Hoy honro esa conversación contándotela a ti.
Hay una verdad incómoda que veo repetirse en consulta:
Las mujeres más capaces, más resolutivas, más exitosas — son muchas veces las que más sufren en el amor.
Las que en el trabajo lideran equipos, en pareja se hacen pequeñas.
Las que en lo profesional se atreven a todo, en lo íntimo no se atreven a pedir.
Las que cuidan a todos, no saben dejarse cuidar.
Y casi siempre llegan a consulta con la misma sospecha sobre sí mismas:
“Algo me debe estar faltando.”
Pero no les falta nada.
Lo que cargan es una creencia muy antigua. Aprendida en una infancia donde, por una u otra razón, sintieron que el amor no era algo que se recibía solo por existir. Era algo que había que merecer. Que ganarse. Que asegurar siendo buena, siendo útil, siendo perfecta.
Y esa creencia no se queda en la infancia. Se muda al cuerpo adulto.
Se sienta en la mesa con sus parejas.
Se activa cuando alguien tarda en responder.
Habla en su voz interna cuando piensan que no son suficientes.
Por eso pueden ser brillantes en todo y seguir sintiendo que en el amor algo no termina de estar bien.

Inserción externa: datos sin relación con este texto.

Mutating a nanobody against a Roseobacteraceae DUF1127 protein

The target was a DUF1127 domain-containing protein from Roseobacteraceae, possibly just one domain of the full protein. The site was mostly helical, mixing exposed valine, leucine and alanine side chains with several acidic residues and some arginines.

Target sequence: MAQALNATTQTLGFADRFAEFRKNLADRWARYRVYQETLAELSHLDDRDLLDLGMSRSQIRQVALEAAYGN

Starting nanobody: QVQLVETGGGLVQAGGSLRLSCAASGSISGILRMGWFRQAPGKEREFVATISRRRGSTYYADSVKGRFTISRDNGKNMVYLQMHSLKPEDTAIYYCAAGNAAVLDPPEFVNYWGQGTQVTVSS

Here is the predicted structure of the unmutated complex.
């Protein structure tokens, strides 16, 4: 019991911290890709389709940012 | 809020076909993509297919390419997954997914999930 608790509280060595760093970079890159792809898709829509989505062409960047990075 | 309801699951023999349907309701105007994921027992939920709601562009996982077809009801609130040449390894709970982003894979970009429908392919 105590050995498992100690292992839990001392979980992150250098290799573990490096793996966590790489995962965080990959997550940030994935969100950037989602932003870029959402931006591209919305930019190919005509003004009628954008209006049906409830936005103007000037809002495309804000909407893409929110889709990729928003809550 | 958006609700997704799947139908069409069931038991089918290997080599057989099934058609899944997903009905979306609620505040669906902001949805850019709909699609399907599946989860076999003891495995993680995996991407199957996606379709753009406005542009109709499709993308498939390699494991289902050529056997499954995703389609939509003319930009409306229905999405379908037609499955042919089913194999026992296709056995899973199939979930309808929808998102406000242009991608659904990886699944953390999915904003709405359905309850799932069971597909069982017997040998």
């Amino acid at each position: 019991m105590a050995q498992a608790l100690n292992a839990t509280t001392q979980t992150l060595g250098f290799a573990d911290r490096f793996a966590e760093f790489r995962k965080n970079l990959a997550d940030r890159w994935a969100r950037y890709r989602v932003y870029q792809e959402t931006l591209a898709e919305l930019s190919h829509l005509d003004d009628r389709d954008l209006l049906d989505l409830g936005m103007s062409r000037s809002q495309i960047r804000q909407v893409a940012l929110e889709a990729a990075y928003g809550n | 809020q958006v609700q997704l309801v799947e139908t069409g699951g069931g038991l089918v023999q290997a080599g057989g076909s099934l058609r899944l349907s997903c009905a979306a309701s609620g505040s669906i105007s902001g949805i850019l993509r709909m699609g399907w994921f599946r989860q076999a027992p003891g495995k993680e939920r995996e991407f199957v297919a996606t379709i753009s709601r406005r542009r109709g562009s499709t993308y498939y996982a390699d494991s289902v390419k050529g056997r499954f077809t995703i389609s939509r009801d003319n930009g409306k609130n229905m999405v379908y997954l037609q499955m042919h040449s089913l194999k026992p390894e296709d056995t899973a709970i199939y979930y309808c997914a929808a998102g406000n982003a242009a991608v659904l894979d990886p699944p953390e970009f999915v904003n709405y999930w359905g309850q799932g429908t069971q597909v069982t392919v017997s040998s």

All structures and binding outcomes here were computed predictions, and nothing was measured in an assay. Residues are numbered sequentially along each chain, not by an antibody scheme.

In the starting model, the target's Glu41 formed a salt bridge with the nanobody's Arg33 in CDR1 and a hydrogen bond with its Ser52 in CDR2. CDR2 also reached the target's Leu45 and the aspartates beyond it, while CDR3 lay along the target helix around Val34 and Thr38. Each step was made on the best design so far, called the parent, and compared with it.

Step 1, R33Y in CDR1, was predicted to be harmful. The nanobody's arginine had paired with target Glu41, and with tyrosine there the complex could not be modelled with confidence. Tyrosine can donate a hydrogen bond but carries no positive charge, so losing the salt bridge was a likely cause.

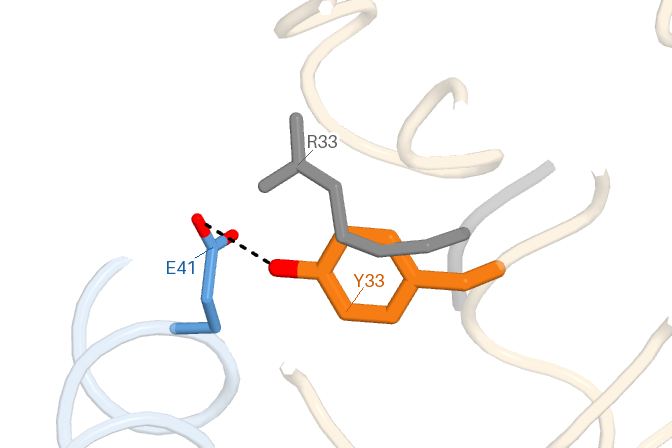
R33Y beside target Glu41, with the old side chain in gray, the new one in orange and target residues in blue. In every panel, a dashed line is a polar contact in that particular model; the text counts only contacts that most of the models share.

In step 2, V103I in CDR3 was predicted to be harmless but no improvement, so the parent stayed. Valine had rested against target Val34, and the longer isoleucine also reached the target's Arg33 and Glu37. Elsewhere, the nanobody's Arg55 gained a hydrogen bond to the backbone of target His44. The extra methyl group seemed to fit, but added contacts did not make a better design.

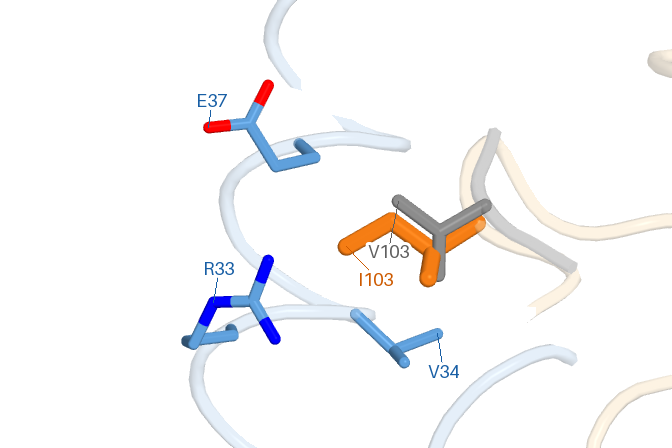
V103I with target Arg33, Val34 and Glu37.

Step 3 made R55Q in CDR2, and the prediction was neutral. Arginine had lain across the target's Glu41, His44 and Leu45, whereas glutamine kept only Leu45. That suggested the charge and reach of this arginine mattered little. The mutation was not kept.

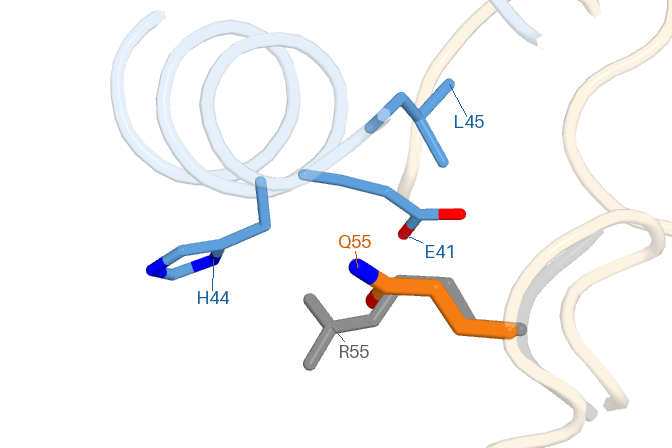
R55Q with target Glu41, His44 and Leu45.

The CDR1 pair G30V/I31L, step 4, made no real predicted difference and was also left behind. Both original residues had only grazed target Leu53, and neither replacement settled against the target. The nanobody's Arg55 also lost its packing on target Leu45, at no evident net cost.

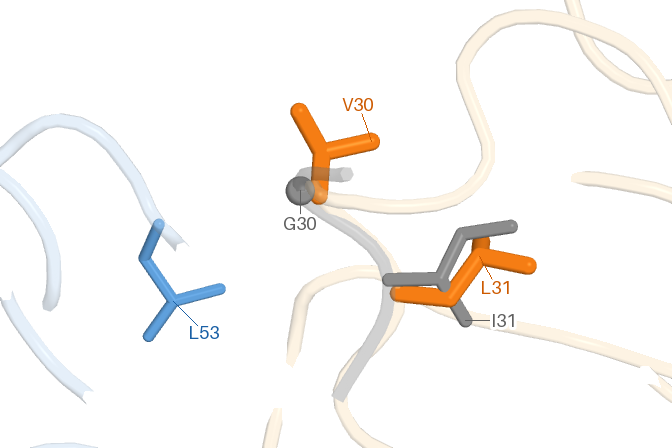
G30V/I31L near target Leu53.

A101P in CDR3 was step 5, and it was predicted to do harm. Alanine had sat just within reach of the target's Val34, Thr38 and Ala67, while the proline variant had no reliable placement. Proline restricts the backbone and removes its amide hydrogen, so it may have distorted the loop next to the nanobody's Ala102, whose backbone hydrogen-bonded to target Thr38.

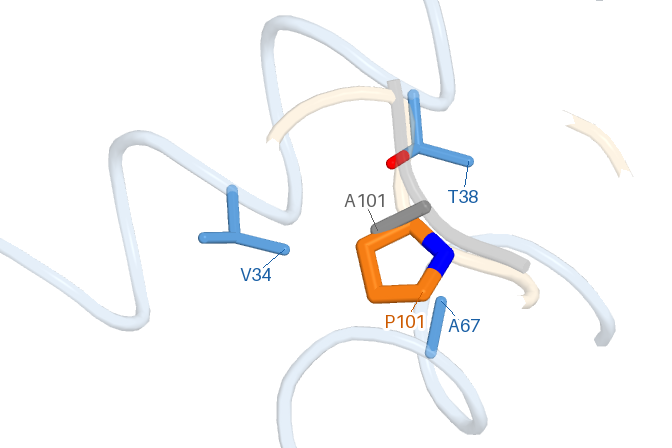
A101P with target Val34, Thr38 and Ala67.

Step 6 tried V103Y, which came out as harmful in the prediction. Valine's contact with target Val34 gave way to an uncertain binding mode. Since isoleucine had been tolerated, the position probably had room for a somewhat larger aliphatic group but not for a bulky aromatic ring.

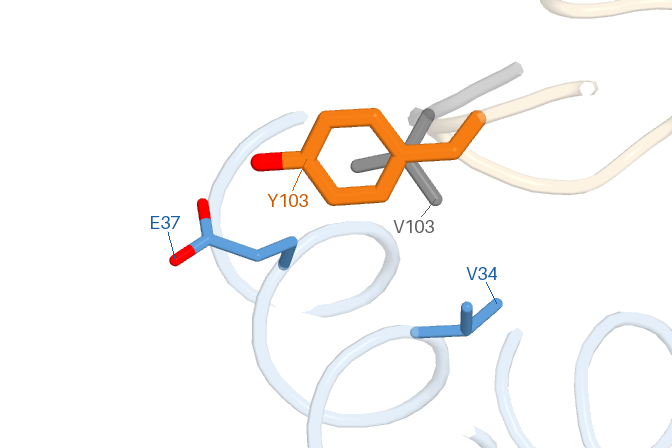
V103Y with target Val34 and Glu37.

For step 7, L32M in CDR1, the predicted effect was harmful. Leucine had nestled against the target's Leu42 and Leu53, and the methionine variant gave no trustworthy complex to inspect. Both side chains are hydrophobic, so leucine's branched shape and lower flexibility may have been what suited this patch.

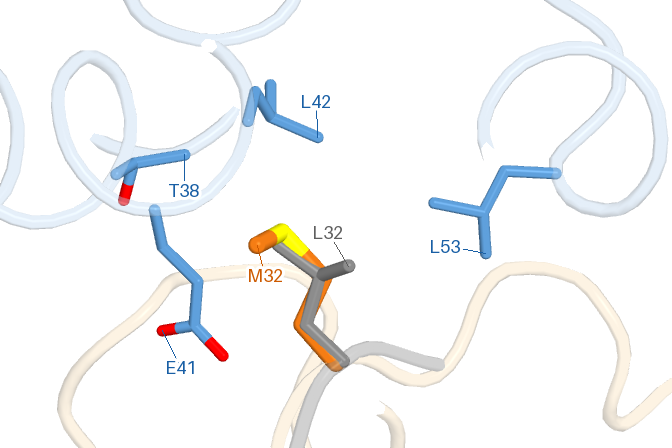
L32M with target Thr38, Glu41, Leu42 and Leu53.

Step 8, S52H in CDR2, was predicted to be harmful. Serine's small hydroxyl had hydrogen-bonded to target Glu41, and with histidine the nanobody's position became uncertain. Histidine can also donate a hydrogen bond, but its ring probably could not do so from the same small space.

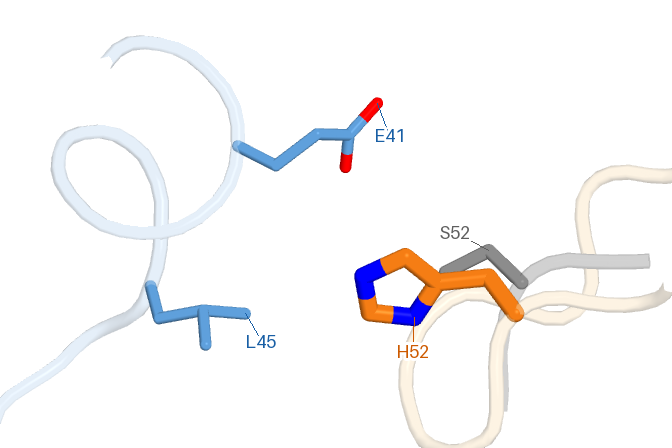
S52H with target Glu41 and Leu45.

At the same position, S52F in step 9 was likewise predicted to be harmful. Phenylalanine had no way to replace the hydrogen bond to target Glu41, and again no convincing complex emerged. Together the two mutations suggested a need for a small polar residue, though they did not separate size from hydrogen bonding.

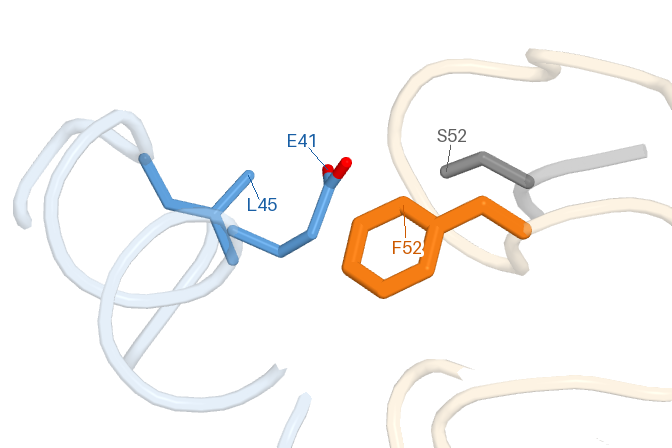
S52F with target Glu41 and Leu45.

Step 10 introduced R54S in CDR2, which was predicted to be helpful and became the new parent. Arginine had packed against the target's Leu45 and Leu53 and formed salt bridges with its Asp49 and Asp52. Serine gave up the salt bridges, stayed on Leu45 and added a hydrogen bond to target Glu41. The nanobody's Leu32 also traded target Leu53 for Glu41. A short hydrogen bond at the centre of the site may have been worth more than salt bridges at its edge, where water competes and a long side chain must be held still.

Lo más difícil de mi trabajo no es identificar la herida.
Es acompañar a una mujer adulta a entender que no tiene que seguir esforzándose para que la amen.

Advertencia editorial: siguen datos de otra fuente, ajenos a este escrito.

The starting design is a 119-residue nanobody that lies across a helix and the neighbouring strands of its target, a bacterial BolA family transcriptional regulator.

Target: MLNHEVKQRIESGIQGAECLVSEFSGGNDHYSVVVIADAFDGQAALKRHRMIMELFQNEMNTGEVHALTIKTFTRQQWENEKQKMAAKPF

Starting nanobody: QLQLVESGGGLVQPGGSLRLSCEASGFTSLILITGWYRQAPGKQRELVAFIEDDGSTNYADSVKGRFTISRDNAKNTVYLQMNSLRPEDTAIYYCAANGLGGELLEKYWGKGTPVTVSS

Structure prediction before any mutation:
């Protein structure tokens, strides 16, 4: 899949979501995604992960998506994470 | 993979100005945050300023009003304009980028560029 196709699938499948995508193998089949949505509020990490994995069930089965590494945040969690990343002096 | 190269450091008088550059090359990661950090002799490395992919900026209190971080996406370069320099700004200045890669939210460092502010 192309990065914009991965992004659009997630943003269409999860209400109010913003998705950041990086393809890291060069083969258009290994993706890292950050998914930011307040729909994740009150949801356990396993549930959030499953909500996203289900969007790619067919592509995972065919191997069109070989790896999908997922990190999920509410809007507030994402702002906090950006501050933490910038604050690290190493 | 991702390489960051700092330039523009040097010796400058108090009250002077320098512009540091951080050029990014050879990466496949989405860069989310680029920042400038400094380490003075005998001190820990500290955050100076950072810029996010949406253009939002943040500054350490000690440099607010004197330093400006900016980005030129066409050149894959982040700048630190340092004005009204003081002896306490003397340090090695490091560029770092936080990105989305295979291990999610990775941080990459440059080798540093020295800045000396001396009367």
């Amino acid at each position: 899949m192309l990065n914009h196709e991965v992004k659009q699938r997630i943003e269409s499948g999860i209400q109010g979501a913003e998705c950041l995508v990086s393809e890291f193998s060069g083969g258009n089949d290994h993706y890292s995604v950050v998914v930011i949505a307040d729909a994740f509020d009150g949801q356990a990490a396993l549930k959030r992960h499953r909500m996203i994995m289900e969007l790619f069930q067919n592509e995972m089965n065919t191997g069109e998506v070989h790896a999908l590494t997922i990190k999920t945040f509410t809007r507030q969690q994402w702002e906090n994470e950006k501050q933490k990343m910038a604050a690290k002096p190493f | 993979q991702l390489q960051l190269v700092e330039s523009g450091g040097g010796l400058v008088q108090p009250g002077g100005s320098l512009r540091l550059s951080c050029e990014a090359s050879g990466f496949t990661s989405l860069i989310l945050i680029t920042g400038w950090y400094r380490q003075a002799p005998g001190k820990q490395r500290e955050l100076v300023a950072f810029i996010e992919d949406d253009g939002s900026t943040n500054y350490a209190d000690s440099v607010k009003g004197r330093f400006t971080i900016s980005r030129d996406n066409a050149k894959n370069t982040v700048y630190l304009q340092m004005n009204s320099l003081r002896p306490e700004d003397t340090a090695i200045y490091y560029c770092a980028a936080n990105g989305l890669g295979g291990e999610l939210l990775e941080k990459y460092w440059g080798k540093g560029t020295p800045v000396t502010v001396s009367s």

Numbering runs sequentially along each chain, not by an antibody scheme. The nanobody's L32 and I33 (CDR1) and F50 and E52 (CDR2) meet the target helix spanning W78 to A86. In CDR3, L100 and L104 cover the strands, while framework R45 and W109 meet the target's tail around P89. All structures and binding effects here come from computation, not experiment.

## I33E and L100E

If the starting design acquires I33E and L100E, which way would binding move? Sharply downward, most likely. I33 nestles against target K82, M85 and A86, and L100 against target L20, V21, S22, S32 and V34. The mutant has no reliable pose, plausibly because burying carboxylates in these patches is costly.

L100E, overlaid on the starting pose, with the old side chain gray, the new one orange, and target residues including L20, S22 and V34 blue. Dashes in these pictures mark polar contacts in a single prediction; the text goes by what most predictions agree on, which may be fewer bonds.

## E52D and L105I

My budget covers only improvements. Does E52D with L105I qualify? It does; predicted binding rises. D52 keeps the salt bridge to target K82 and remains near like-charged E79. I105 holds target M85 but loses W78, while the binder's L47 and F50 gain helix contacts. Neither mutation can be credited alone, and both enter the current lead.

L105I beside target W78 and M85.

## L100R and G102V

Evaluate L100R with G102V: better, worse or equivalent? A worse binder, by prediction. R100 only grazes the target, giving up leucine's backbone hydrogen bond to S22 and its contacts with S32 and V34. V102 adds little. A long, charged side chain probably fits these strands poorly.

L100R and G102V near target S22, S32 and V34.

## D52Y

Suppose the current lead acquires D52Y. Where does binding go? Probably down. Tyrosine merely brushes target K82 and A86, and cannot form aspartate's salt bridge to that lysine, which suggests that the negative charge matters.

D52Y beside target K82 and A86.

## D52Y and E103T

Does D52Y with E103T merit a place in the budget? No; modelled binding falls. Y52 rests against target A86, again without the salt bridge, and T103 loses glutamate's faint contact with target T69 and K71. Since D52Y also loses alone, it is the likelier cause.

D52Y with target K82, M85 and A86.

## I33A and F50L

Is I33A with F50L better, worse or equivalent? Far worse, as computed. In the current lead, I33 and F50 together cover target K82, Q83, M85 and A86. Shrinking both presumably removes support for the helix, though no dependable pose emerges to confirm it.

Que el amor que se gana con esfuerzo no es amor — es supervivencia disfrazada.
Que su lugar en el mundo no se conquista. Ya es suyo.

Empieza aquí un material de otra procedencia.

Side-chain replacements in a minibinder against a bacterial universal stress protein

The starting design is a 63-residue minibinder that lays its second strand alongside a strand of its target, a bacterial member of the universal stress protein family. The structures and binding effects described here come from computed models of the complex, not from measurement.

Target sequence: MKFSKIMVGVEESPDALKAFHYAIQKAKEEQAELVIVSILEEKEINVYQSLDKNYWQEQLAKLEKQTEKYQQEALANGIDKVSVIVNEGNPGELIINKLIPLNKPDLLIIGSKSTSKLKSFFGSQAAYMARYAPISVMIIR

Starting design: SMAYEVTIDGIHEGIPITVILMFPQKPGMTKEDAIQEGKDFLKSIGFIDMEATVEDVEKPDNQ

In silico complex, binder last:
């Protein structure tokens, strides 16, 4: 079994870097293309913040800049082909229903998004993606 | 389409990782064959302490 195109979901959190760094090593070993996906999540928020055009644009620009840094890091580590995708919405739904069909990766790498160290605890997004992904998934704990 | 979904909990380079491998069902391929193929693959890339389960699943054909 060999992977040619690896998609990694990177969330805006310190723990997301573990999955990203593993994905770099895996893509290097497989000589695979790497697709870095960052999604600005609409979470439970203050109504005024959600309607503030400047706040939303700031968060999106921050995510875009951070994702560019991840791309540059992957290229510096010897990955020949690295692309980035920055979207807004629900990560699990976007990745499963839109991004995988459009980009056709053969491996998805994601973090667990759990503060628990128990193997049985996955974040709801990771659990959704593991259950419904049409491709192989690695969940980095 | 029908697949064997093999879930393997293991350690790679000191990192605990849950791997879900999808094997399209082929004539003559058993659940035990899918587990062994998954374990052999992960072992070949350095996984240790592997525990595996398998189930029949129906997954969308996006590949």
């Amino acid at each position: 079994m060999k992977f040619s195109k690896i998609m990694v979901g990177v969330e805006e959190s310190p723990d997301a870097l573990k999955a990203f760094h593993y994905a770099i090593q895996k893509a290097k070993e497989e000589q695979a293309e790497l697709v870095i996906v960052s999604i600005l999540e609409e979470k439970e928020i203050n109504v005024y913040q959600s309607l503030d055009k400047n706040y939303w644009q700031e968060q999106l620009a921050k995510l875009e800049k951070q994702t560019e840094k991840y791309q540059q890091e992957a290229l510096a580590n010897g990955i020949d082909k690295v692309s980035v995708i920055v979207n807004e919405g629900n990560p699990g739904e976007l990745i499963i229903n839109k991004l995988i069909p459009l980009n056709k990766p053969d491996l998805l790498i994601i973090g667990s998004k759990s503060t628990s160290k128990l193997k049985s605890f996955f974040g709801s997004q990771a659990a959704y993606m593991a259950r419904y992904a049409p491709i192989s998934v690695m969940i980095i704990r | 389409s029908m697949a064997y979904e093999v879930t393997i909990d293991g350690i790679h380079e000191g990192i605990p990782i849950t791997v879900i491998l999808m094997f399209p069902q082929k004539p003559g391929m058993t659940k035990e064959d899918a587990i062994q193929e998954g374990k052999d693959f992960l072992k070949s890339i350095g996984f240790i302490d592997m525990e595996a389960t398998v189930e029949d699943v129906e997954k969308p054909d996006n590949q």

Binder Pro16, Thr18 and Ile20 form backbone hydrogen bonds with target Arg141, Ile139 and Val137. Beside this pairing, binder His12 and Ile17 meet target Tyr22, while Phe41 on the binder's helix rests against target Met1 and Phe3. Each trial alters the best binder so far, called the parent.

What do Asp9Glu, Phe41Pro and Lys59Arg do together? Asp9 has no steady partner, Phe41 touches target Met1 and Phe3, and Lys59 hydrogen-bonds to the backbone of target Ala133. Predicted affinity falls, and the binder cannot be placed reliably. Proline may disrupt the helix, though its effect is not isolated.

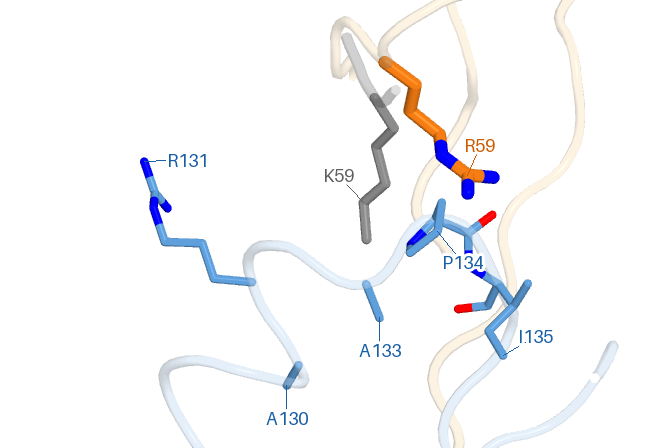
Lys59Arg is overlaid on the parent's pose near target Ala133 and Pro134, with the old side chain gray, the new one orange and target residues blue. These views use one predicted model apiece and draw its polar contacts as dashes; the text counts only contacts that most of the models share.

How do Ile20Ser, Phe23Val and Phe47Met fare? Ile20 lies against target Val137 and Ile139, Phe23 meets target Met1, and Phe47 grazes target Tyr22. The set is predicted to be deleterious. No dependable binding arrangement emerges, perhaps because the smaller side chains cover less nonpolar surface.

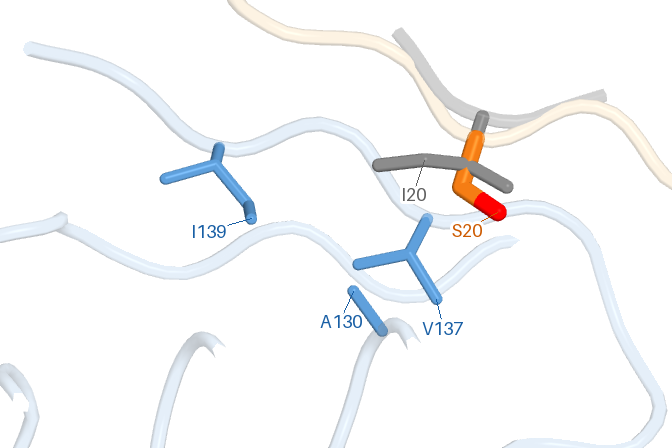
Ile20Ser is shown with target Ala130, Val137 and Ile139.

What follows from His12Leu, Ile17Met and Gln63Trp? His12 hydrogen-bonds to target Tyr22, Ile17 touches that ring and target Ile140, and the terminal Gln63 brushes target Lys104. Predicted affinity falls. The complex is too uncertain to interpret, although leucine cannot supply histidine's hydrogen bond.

Y que aprender a recibir, a soltar, a confiar en que merece sin tener que demostrarlo, es uno de los procesos más profundos que puede atravesar un ser humano.
Lo que más me conmueve de los procesos que acompaño no es cuando mis pacientes me cuentan que su pareja cambió.
Es cuando me dicen, con la voz suave:
“Creo que por primera vez me siento elegida. Por mí misma.”
Eso es sanar la raíz.
No es cambiar al otro.
Es encontrarte tú.
Si llegaste hasta aquí, probablemente algo de esta historia te tocó.
Y si te tocó, no fue casualidad.
Tu historia también merece ser vista.